Брукса вернее было бы назвать не другом юного Моэма (и уж подавно не «добрым другом»), а наставником. Эстет, эдакий Дориан Грей, он мгновенно влюбил в себя Уилли, а влюбив, взялся за него всерьез. Начал с того, что заложил в юношу семена безбожия (которые, впрочем, легли на благодатную почву) и поменял ему круг чтения; отобрал «Тома Джонса» и вместо «правильного» и скучноватого Филдинга порекомендовал читать романы Мередита, стихи Суинберна, Верлена, «Апологию» кардинала Ньюмена, статьи Уолтера Пейтера, Мэтью Арнолда. Брукс сам читал Уилли вслух Джакомо Леопарди, которого в то время пытался переводить, а также Данте и свои любимые «Рубаи» Омара Хайяма в переложении Эдварда Фицджералда. Читал, вспоминал впоследствии Моэм, «как читает молитву священник Высокой церкви, распевая литанию на все лады в погруженной во мрак крипте».
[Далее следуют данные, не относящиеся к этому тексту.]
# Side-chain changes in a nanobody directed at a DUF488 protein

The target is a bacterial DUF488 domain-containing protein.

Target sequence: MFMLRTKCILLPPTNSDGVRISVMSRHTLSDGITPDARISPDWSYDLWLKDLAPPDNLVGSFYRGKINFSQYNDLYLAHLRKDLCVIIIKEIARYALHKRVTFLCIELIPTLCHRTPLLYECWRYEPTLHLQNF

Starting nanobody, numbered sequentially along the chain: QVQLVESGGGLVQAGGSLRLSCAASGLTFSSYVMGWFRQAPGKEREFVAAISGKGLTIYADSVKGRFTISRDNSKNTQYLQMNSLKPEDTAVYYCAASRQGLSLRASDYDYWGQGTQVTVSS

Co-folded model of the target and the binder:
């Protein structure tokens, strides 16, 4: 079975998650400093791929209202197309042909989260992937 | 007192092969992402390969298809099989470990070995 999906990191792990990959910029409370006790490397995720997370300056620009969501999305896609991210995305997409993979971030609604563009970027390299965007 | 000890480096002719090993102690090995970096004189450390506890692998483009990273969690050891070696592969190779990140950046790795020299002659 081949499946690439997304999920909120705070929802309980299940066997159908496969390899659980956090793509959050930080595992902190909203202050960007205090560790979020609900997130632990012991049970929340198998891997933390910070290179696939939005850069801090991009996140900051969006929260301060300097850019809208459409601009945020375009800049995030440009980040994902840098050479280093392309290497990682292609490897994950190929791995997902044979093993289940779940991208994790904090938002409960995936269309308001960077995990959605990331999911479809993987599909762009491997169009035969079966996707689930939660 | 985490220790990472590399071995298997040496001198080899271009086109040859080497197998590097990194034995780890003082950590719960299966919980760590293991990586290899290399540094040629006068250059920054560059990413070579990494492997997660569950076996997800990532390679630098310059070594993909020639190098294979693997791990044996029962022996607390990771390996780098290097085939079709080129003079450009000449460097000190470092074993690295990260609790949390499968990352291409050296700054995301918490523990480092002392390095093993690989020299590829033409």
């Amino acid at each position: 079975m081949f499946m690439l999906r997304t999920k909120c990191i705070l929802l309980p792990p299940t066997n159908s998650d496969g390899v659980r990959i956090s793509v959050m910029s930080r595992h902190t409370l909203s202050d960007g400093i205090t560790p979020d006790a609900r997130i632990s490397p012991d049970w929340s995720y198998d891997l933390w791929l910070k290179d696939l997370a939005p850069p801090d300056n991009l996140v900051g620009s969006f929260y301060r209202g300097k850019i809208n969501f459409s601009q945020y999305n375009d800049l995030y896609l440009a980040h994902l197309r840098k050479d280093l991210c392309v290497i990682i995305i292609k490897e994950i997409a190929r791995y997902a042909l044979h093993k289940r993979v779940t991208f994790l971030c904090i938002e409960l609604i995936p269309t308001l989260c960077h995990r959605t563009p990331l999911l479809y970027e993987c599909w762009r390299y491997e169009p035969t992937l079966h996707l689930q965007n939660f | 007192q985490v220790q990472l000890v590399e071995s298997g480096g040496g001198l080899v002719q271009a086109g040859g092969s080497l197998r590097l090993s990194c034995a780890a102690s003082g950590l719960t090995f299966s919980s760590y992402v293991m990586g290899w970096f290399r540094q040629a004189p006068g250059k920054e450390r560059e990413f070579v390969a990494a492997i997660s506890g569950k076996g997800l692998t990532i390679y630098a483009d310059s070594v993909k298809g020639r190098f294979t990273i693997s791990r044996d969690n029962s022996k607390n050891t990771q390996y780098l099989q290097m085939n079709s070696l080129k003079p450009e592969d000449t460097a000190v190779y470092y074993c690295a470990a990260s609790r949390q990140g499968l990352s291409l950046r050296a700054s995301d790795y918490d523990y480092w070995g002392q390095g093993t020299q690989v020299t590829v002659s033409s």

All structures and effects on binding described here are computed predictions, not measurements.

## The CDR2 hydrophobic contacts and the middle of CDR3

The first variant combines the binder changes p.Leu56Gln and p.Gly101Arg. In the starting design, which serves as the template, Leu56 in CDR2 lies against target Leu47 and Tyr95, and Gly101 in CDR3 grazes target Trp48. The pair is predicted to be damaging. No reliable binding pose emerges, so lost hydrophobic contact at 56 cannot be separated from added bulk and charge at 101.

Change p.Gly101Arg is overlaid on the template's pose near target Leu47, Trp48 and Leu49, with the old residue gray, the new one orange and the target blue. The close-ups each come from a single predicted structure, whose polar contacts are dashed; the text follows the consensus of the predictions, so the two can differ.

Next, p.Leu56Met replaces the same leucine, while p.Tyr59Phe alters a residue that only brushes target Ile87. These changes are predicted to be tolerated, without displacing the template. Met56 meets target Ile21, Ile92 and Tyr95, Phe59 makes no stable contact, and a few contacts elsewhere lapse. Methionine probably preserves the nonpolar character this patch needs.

Брукс и Моэм совершали длинные романтические прогулки в близлежащий Кёнихшталь, любовались живописной долиной реки Неккар. Во многом Брукс походил на своего кумира Оскара Уайльда, и не только острословием, заносчивостью и эстетством; он не скрывал своих гомосексуальных наклонностей, и не исключено, что интеллектуальными беседами о Данте, Леопарди и французских символистах общение Брукса и Моэма не ограничивалось. Мы, впрочем, ничего об этом не знаем, биографы же любят поспорить о том, совратил ли Брукс Моэма, или же юноша, прошедший через горнило аскетического воспитания сначала в доме викария и его жены, а затем в закрытой Королевской школе с религиозным уклоном, сохранил до поры до времени невинность. Если же верить самому Моэму, то истинные намерения американца из Новой Англии и Брукса он понял много позже. «Прошло немало времени, — вспоминает Моэм, — прежде чем я осознал, что усилия, которые эти люди тратили на то, чтобы поддержать мой интерес, были вызваны не тем, что я зачарованно слушал их речи, и не добротой к несведущему шестнадцатилетнему пареньку, а исключительно вожделением».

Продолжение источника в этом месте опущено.